*** SOURCE INFORMATION ***

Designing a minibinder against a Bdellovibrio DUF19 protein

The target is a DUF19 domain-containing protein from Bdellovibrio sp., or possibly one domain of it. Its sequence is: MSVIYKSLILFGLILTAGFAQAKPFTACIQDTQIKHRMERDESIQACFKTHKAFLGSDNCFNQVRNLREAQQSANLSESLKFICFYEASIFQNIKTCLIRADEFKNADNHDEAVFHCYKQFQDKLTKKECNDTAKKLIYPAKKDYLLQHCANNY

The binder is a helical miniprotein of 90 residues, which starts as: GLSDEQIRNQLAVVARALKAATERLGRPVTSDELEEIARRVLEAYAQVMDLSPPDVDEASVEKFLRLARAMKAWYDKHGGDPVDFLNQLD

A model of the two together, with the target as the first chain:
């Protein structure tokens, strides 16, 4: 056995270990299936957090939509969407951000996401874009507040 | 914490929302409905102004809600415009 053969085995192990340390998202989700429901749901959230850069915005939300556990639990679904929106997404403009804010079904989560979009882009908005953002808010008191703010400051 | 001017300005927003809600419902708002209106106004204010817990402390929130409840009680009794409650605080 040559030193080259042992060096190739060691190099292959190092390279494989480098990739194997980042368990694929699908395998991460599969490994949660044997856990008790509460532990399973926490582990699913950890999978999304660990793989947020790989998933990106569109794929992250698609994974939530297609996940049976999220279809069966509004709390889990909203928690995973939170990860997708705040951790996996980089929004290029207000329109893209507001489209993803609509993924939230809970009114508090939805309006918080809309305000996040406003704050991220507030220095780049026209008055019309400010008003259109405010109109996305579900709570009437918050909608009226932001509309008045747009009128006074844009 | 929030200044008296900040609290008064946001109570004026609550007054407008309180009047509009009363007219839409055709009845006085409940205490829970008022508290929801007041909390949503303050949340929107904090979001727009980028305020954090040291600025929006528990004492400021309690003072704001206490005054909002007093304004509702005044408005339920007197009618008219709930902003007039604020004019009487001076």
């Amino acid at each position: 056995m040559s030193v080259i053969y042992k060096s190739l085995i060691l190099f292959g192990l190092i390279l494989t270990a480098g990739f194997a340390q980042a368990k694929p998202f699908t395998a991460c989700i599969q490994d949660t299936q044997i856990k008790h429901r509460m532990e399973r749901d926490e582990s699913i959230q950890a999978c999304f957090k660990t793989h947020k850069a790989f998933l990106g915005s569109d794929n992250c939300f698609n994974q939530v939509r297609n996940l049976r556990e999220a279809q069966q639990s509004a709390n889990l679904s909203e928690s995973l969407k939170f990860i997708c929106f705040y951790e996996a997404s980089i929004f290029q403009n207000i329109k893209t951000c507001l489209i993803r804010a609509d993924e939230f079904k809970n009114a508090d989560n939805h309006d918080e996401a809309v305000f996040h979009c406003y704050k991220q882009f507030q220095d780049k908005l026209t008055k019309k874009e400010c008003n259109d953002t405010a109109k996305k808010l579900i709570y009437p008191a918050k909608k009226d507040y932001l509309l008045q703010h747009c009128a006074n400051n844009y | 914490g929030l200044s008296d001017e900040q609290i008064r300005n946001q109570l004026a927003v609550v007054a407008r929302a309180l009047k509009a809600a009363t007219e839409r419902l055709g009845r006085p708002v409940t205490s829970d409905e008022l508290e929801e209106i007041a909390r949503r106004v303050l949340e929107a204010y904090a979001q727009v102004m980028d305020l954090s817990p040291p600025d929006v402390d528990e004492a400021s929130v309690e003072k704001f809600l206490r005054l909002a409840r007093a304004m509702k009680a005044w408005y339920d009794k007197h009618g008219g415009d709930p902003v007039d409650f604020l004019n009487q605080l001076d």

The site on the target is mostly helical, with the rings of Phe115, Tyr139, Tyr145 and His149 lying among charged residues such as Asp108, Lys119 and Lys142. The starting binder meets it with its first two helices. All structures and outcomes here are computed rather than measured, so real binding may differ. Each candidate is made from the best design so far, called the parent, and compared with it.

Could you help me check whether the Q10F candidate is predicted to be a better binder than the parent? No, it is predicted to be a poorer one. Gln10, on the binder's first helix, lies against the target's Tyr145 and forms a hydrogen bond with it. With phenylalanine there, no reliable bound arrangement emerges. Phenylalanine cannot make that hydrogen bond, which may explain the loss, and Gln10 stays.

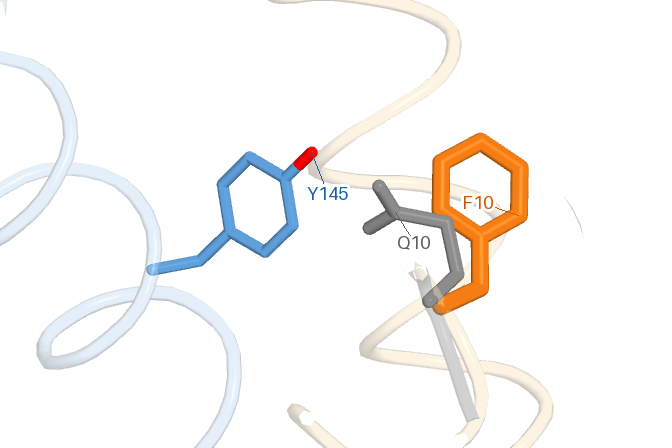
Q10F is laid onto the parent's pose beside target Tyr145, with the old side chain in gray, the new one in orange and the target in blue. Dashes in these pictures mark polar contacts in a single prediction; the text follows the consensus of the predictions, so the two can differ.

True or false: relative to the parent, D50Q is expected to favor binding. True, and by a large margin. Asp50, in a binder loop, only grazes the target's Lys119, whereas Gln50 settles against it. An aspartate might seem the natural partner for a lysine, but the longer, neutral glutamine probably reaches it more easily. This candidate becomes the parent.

*** End of SOURCE INFORMATION ***

* PROBLEM REQUIREMENTS
Pictures stay out; reproduce every line of the records exactly.

* RESPONSE TO THIS TASK
Designing a minibinder against a Bdellovibrio DUF19 protein

The target is a DUF19 domain-containing protein from Bdellovibrio sp., or possibly one domain of it. Its sequence is: MSVIYKSLILFGLILTAGFAQAKPFTACIQDTQIKHRMERDESIQACFKTHKAFLGSDNCFNQVRNLREAQQSANLSESLKFICFYEASIFQNIKTCLIRADEFKNADNHDEAVFHCYKQFQDKLTKKECNDTAKKLIYPAKKDYLLQHCANNY

The binder is a helical miniprotein of 90 residues, which starts as: GLSDEQIRNQLAVVARALKAATERLGRPVTSDELEEIARRVLEAYAQVMDLSPPDVDEASVEKFLRLARAMKAWYDKHGGDPVDFLNQLD

A model of the two together, with the target as the first chain:
């Protein structure tokens, strides 16, 4: 056995270990299936957090939509969407951000996401874009507040 | 914490929302409905102004809600415009 053969085995192990340390998202989700429901749901959230850069915005939300556990639990679904929106997404403009804010079904989560979009882009908005953002808010008191703010400051 | 001017300005927003809600419902708002209106106004204010817990402390929130409840009680009794409650605080 040559030193080259042992060096190739060691190099292959190092390279494989480098990739194997980042368990694929699908395998991460599969490994949660044997856990008790509460532990399973926490582990699913950890999978999304660990793989947020790989998933990106569109794929992250698609994974939530297609996940049976999220279809069966509004709390889990909203928690995973939170990860997708705040951790996996980089929004290029207000329109893209507001489209993803609509993924939230809970009114508090939805309006918080809309305000996040406003704050991220507030220095780049026209008055019309400010008003259109405010109109996305579900709570009437918050909608009226932001509309008045747009009128006074844009 | 929030200044008296900040609290008064946001109570004026609550007054407008309180009047509009009363007219839409055709009845006085409940205490829970008022508290929801007041909390949503303050949340929107904090979001727009980028305020954090040291600025929006528990004492400021309690003072704001206490005054909002007093304004509702005044408005339920007197009618008219709930902003007039604020004019009487001076």
């Amino acid at each position: 056995m040559s030193v080259i053969y042992k060096s190739l085995i060691l190099f292959g192990l190092i390279l494989t270990a480098g990739f194997a340390q980042a368990k694929p998202f699908t395998a991460c989700i599969q490994d949660t299936q044997i856990k008790h429901r509460m532990e399973r749901d926490e582990s699913i959230q950890a999978c999304f957090k660990t793989h947020k850069a790989f998933l990106g915005s569109d794929n992250c939300f698609n994974q939530v939509r297609n996940l049976r556990e999220a279809q069966q639990s509004a709390n889990l679904s909203e928690s995973l969407k939170f990860i997708c929106f705040y951790e996996a997404s980089i929004f290029q403009n207000i329109k893209t951000c507001l489209i993803r804010a609509d993924e939230f079904k809970n009114a508090d989560n939805h309006d918080e996401a809309v305000f996040h979009c406003y704050k991220q882009f507030q220095d780049k908005l026209t008055k019309k874009e400010c008003n259109d953002t405010a109109k996305k808010l579900i709570y009437p008191a918050k909608k009226d507040y932001l509309l008045q703010h747009c009128a006074n400051n844009y | 914490g929030l200044s008296d001017e900040q609290i008064r300005n946001q109570l004026a927003v609550v007054a407008r929302a309180l009047k509009a809600a009363t007219e839409r419902l055709g009845r006085p708002v409940t205490s829970d409905e008022l508290e929801e209106i007041a909390r949503r106004v303050l949340e929107a204010y904090a979001q727009v102004m980028d305020l954090s817990p040291p600025d929006v402390d528990e004492a400021s929130v309690e003072k704001f809600l206490r005054l909002a409840r007093a304004m509702k009680a005044w408005y339920d009794k007197h009618g008219g415009d709930p902003v007039d409650f604020l004019n009487q605080l001076d």

The site on the target is mostly helical, with the rings of Phe115, Tyr139, Tyr145 and His149 lying among charged residues such as Asp108, Lys119 and Lys142. The starting binder meets it with its first two helices. All structures and outcomes here are computed rather than measured, so real binding may differ. Each candidate is made from the best design so far, called the parent, and compared with it.

Could you help me check whether the Q10F candidate is predicted to be a better binder than the parent? No, it is predicted to be a poorer one. Gln10, on the binder's first helix, lies against the target's Tyr145 and forms a hydrogen bond with it. With phenylalanine there, no reliable bound arrangement emerges. Phenylalanine cannot make that hydrogen bond, which may explain the loss, and Gln10 stays.

Q10F is laid onto the parent's pose beside target Tyr145, with the old side chain in gray, the new one in orange and the target in blue. Dashes in these pictures mark polar contacts in a single prediction; the text follows the consensus of the predictions, so the two can differ.

True or false: relative to the parent, D50Q is expected to favor binding. True, and by a large margin. Asp50, in a binder loop, only grazes the target's Lys119, whereas Gln50 settles against it. An aspartate might seem the natural partner for a lysine, but the longer, neutral glutamine probably reaches it more easily. This candidate becomes the parent.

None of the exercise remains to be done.